**Task description**
Among the entries, find the lines with the string "salt" and copy them.

**Records for the task**
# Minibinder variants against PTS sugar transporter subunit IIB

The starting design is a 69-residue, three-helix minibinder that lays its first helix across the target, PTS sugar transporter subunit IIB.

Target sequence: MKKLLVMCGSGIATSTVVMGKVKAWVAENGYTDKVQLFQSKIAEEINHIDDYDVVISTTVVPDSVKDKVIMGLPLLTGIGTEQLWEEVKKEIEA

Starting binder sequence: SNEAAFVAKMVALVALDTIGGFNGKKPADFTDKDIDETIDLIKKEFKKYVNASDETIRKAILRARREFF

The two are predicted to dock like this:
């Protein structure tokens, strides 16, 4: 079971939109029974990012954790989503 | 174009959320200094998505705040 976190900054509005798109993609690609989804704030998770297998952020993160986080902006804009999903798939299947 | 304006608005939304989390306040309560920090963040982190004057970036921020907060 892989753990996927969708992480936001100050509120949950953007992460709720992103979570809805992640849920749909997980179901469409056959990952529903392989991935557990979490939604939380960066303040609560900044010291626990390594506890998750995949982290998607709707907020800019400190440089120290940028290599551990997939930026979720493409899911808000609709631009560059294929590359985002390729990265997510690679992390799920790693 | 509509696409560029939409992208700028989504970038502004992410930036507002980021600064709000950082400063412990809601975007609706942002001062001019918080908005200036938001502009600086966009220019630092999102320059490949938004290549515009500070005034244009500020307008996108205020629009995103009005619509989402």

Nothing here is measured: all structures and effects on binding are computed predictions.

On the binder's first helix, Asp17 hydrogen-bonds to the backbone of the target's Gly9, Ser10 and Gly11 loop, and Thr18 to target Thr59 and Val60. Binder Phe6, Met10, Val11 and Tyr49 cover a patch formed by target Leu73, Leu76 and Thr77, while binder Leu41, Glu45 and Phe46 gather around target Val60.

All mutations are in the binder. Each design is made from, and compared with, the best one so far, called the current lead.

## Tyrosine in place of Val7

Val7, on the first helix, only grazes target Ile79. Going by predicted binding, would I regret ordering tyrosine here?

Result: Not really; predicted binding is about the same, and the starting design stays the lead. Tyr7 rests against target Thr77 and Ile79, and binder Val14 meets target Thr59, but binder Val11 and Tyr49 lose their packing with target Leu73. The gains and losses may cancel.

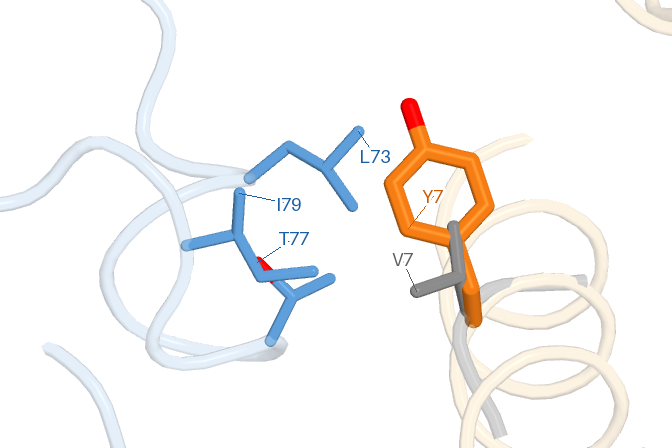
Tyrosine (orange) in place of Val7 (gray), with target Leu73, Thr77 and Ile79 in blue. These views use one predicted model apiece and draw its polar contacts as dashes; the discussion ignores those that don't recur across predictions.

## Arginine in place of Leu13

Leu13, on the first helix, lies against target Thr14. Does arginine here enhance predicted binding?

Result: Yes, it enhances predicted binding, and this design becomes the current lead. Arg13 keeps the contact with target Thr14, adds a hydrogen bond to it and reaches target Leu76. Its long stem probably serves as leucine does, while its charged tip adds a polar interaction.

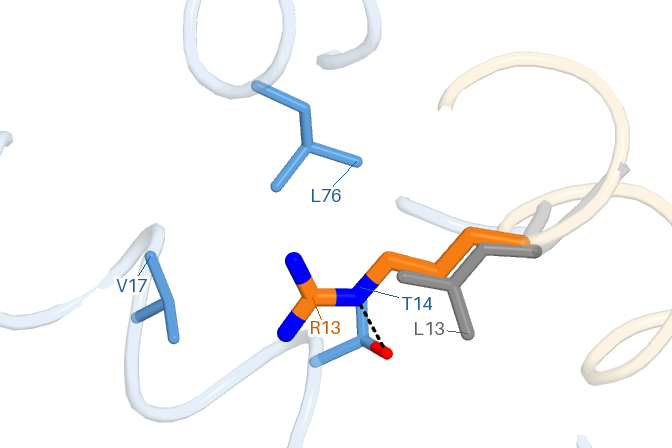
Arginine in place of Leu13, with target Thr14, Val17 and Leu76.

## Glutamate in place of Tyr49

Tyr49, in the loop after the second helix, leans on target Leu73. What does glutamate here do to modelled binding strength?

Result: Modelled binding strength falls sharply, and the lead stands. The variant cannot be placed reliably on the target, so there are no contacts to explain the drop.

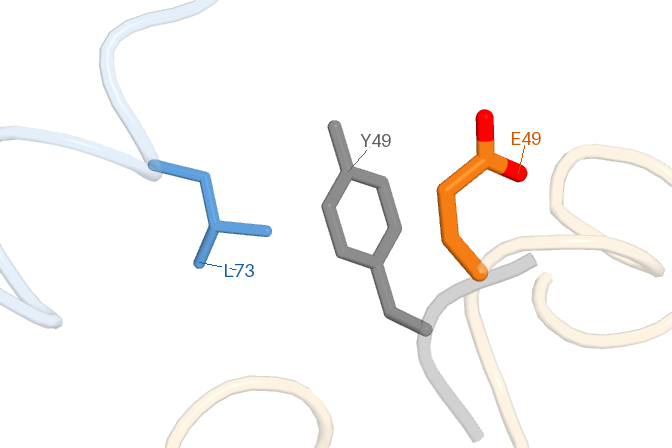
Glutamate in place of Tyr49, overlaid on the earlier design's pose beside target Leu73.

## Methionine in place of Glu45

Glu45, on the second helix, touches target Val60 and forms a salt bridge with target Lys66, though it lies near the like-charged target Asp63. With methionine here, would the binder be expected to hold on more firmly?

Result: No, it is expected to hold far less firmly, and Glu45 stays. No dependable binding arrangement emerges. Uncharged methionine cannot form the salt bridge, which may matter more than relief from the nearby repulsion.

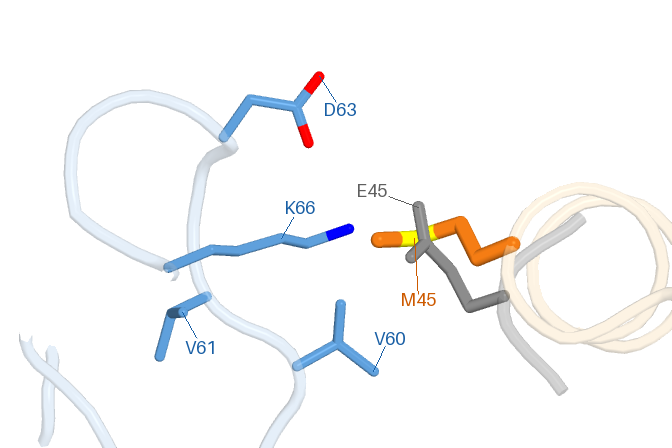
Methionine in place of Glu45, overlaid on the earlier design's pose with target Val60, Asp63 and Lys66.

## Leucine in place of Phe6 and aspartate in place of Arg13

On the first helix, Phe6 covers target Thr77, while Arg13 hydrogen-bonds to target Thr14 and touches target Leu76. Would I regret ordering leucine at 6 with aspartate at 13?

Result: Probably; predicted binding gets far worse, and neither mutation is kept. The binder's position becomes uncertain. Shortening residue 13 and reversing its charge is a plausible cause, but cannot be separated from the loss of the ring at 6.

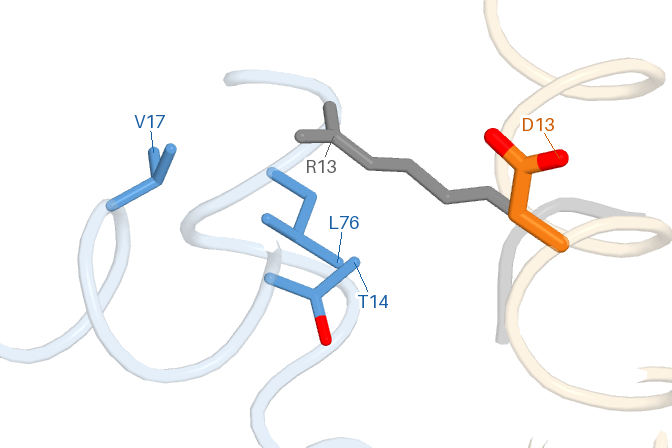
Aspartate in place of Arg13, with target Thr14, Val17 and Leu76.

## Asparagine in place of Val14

**Answer to the exercise**
Glu45, on the second helix, touches target Val60 and forms a salt bridge with target Lys66, though it lies near the like-charged target Asp63. With methionine here, would the binder be expected to hold on more firmly?
Result: No, it is expected to hold far less firmly, and Glu45 stays. No dependable binding arrangement emerges. Uncharged methionine cannot form the salt bridge, which may matter more than relief from the nearby repulsion.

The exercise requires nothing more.